In a deep dive into the city’s zoning history, Andrew Keatts outlined single-family housing’s century of supremacy in San Diego. After the Supreme Court outlawed explicit race-based zoning, cities across the country, including San Diego, began implementing the zoning we know today, often resulting in racial segregation, even if it was no longer explicit. Explicit or coded racial justifications for the measure were rare, but not unheard of, based on archived newspaper clippings.
But at the state and local levels, there’s now a robust debate about how to fix decades of the exclusionary effects of single-family zoning. One group, San Diego 50, is lobbying the city to pass a measure to allow property owners to split any single-family lot into smaller lots, creating more and cheaper housing.

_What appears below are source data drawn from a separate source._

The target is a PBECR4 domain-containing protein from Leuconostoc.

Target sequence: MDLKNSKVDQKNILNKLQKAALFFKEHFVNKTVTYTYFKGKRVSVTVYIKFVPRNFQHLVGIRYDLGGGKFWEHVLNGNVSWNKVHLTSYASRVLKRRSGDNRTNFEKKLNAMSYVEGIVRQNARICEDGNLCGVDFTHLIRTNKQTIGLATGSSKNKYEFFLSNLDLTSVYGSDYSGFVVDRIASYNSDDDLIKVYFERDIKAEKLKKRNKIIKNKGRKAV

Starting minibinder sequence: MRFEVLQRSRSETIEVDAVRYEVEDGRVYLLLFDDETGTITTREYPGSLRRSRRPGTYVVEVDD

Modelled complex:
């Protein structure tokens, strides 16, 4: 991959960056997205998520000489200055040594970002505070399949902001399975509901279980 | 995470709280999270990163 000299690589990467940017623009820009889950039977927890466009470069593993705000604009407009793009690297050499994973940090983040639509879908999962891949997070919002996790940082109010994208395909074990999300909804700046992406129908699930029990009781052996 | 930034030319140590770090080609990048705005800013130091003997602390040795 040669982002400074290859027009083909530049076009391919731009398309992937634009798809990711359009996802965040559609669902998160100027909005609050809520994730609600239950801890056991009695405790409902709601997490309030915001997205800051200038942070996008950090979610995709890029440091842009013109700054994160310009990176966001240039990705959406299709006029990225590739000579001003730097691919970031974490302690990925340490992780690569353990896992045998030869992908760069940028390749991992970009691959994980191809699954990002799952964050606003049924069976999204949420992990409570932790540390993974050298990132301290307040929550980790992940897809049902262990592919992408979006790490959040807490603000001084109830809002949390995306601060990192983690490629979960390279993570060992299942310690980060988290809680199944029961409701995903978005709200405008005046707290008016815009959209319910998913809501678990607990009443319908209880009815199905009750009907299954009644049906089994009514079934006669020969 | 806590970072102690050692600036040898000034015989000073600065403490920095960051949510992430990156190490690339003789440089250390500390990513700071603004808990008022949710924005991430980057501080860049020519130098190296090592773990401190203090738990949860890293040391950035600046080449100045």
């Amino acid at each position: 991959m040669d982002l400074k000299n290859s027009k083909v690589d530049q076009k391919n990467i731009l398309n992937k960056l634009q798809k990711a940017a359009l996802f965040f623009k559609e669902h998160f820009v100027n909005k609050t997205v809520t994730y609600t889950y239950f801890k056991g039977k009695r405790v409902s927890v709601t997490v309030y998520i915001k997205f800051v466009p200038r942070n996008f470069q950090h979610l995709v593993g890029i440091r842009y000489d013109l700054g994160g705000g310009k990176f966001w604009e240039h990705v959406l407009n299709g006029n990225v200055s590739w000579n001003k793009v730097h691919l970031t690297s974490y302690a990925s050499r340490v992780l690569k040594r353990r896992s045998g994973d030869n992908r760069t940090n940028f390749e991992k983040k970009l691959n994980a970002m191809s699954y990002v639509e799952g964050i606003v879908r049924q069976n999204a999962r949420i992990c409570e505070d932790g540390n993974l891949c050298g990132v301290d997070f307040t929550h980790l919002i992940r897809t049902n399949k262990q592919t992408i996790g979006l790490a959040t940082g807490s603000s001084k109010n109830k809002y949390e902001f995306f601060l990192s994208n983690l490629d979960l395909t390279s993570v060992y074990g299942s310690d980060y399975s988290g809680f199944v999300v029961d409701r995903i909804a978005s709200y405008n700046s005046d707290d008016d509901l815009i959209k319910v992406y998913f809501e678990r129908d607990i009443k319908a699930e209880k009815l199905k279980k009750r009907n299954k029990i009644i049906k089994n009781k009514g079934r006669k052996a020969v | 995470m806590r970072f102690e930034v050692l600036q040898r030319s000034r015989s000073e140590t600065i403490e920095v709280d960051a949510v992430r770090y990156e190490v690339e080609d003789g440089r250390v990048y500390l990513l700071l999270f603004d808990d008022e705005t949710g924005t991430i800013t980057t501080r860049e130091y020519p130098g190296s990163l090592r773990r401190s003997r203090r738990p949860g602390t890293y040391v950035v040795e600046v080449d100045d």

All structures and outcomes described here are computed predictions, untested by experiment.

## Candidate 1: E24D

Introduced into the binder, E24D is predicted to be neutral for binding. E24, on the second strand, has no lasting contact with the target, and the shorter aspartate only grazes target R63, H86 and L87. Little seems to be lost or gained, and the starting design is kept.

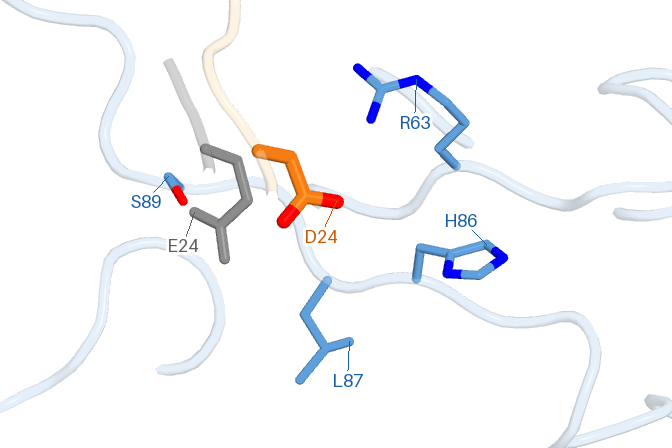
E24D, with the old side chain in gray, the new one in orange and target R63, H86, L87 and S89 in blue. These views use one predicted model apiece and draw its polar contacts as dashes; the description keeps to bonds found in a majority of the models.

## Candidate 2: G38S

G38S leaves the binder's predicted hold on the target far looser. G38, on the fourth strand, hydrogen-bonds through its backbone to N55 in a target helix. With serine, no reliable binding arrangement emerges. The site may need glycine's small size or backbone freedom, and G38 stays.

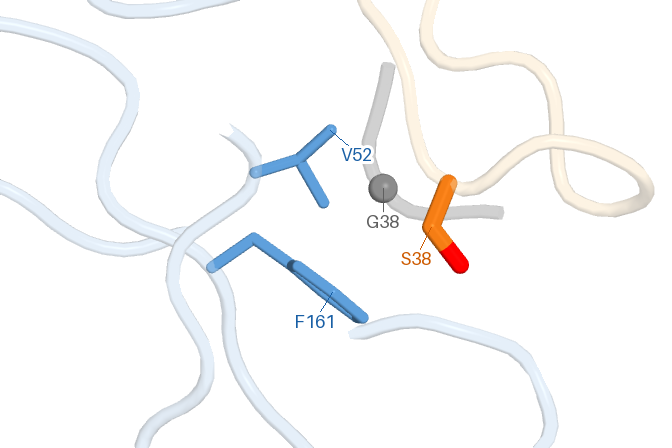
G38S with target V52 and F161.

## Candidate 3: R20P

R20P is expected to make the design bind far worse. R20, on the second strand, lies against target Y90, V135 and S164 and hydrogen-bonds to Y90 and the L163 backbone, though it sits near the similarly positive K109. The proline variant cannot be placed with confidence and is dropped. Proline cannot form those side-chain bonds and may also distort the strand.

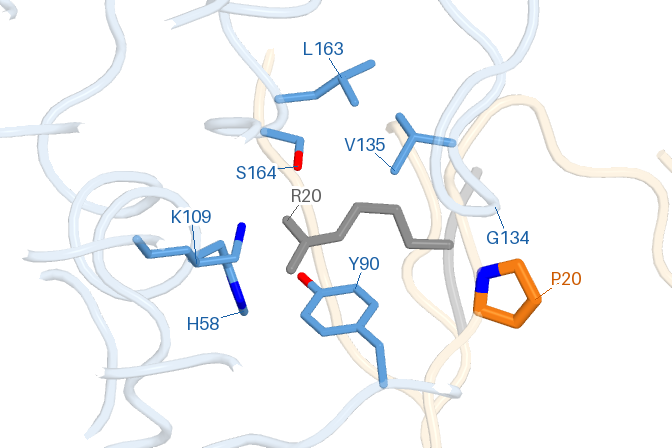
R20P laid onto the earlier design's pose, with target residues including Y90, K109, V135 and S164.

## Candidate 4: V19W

The mayor’s office, for its part, says it excluded single-family zoning from its transit-focused development proposal so it could be adopted in months instead of years, but says it agrees with the need to dismantle single-family zoning, and is doing so by liberalizing regulations on building granny flats. And state legislators are right now debating a bill by Senate President Pro Tem Toni Atkins, which would let property owners split their lots or build duplexes anywhere restricted to single-family homes.
Watch a chat about it: Keatts joined Scott Lewis for Voice of San Diego at Home Wednesday where they went over the very weird day in news and explored his story, the history of zoning and the complex government efforts to provide affordable housing. If you stick around there’s a good baseball morsel.
Gómez Hits Pause on Barrios Support

Council President Georgette Gómez said she will suspend her support of former employee Kelvin Barrios’ campaign to succeed her in the District 9 City Council seat, until the district attorney’s office completes its criminal inquiry into him, Keatts also reported Wednesday.
This weekend, the Union-Tribune reported the district attorney’s office was investigating allegations of embezzlement by Barrios, from a political club for which he served as treasurer. That’s separate from a previous fine he received from the state’s Fair Political Practices Commission for spending money on himself from accounts from a school board campaign and a different political group.
Gómez said she was unaware of any unethical behavior by Barrios or anyone else on her staff, but that she was alarmed by the allegations and trusts the district attorney to look into the matter.
“While Kelvin appropriately resolved his issues with the FPPC, it is the District Attorney’s job to hold public officials to account – without regard for politics – if wrongdoing occurs, and no one should interfere with or prejudge any investigation,” she wrote in a statement. “Therefore, I’m pausing my involvement in Kelvin’s campaign until the DA’s review is completed.”
KPBS Joins VOSD in Suit for Outbreak Data
A couple weeks ago, we announced several public records lawsuits we initiated with public agencies for data related to the COVID-19 pandemic. The one that got the most attention was our push for data about outbreaks of the virus transmission in various settings. The county has conducted more than 36,000 investigations into where and how people have picked up the SARS-Cov-2 virus.
But it only releases information about the total number of outbreaks and in what setting. So every day we get a bullet list like this:
- One new community outbreak was reported on Aug. 24 in a healthcare setting.
- In the past seven days, 21 community outbreaks were confirmed.
Sometimes it says an outbreak was in a “restaurant/bar” or “business.” It includes nothing about where, how many people it involved, if they were operating outdoors or complying with other guidance. And the number of outbreaks has remained steady even as the other metrics have improved significantly.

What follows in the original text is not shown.